In a 55-minute long video, al Qaeda announced it will launch a new branch in the Indian subcontinent.
Speaking in the video, al Qaeda leader Ayman al-Zawahiri said the purpose is to “wage jihad against its enemies, to liberate its land, to restore its sovereignty, and to revive its Caliphate.”
Al-Zawahiri also said he seeks to gain support “for the vulnerable” in Myanmar and Bangladesh; in the Indian states of Assam and Gujarat; and in Kashmir, the disputed region between India and Pakistan. He called for “rescue” from “injustice, oppression, persecution, and suffering” in these areas.

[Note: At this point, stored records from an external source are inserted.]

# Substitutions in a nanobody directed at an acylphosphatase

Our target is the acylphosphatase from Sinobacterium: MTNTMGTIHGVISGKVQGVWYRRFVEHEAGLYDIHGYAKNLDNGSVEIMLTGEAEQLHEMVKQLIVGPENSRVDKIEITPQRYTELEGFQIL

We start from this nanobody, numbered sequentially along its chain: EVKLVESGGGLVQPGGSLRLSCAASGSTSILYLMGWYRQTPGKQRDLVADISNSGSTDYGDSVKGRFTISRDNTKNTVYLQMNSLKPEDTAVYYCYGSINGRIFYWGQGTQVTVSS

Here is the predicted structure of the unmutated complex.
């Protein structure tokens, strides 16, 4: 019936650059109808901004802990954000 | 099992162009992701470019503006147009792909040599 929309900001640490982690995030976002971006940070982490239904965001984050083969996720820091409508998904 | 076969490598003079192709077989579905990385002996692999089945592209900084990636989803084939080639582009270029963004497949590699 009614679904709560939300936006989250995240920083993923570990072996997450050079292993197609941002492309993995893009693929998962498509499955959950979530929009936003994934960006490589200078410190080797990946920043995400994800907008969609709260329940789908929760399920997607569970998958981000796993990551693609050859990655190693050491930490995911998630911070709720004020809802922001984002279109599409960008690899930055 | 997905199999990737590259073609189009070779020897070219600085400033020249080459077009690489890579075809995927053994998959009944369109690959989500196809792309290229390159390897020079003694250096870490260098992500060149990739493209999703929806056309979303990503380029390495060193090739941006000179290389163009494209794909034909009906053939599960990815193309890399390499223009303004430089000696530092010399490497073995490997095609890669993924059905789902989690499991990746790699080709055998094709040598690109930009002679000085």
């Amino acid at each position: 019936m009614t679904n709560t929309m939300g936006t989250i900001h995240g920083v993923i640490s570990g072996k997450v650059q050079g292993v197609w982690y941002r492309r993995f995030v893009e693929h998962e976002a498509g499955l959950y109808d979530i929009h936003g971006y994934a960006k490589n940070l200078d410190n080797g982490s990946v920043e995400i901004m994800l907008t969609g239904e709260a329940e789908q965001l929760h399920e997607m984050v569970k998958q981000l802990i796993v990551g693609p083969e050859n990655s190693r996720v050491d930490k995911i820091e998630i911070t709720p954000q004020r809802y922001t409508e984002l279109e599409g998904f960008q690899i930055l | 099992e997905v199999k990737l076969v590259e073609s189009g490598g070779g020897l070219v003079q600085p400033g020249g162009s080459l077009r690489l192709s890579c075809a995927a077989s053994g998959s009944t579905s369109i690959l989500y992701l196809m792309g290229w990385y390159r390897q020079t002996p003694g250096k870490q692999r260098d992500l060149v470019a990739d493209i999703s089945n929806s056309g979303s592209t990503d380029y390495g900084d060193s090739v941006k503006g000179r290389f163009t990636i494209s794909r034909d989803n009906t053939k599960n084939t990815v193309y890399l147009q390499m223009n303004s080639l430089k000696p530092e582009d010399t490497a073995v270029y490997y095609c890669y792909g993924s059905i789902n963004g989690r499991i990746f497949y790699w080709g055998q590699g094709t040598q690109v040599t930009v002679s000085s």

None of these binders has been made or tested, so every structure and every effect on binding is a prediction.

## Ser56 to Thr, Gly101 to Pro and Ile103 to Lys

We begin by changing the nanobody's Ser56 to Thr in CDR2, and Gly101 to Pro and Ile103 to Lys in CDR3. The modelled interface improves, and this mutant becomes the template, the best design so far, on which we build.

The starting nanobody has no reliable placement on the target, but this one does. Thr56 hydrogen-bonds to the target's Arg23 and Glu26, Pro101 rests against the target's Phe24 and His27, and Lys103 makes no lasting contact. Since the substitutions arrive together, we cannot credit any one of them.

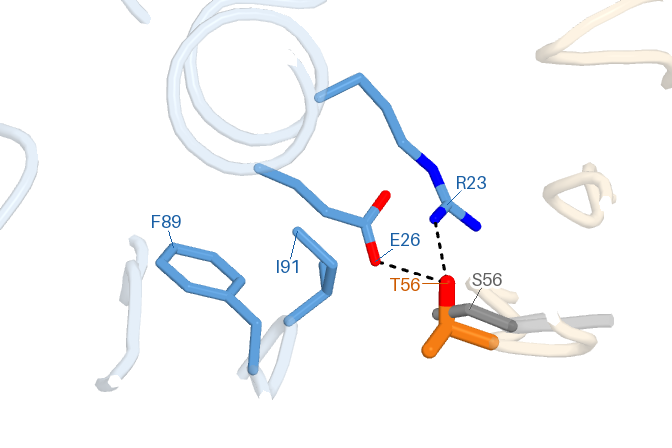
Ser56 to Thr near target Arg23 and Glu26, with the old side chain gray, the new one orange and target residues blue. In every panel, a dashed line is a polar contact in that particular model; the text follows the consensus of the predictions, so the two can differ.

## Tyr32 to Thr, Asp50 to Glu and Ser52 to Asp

Some analysts view al Qaeda’s announcement as an indication they’re struggling for followers as ISIS gains support in the global Islamist movement.
“I don’t think this will do a lot to win over constituents,” said Bernard Haykel, professor of Near Eastern Studies at Princeton University, about the India announcement. “They are losing a lot of constituents to the Islamic State, and they are mostly Arabs.”
If ISIS undermines al Qaeda, “it’s going to affect funding,” said Ajit Singh, senior fellow at South Asia Terrorism Portal in New Delhi. The radicalized Muslims are more likely to fund ISIS.
“That’s why al Qaeda is trying to increase its influence,” he said. Singh says it’s not al Qaeda’s first time trying to gain a foothold in India.
India, a predominantly Hindu nation, has a 13% Muslim population, according to the country’s census. Inter-religious relations have become tense before. In 2002, Gujarat was wracked with anti-Muslim violence, in which more than 1,000 people, mostly Muslims, were killed.
Most of the world’s Muslims live in Asia, with about 1 billion in Asia-Pacific and about 322 million in the Middle East and North Africa, according to the Pew Research Center.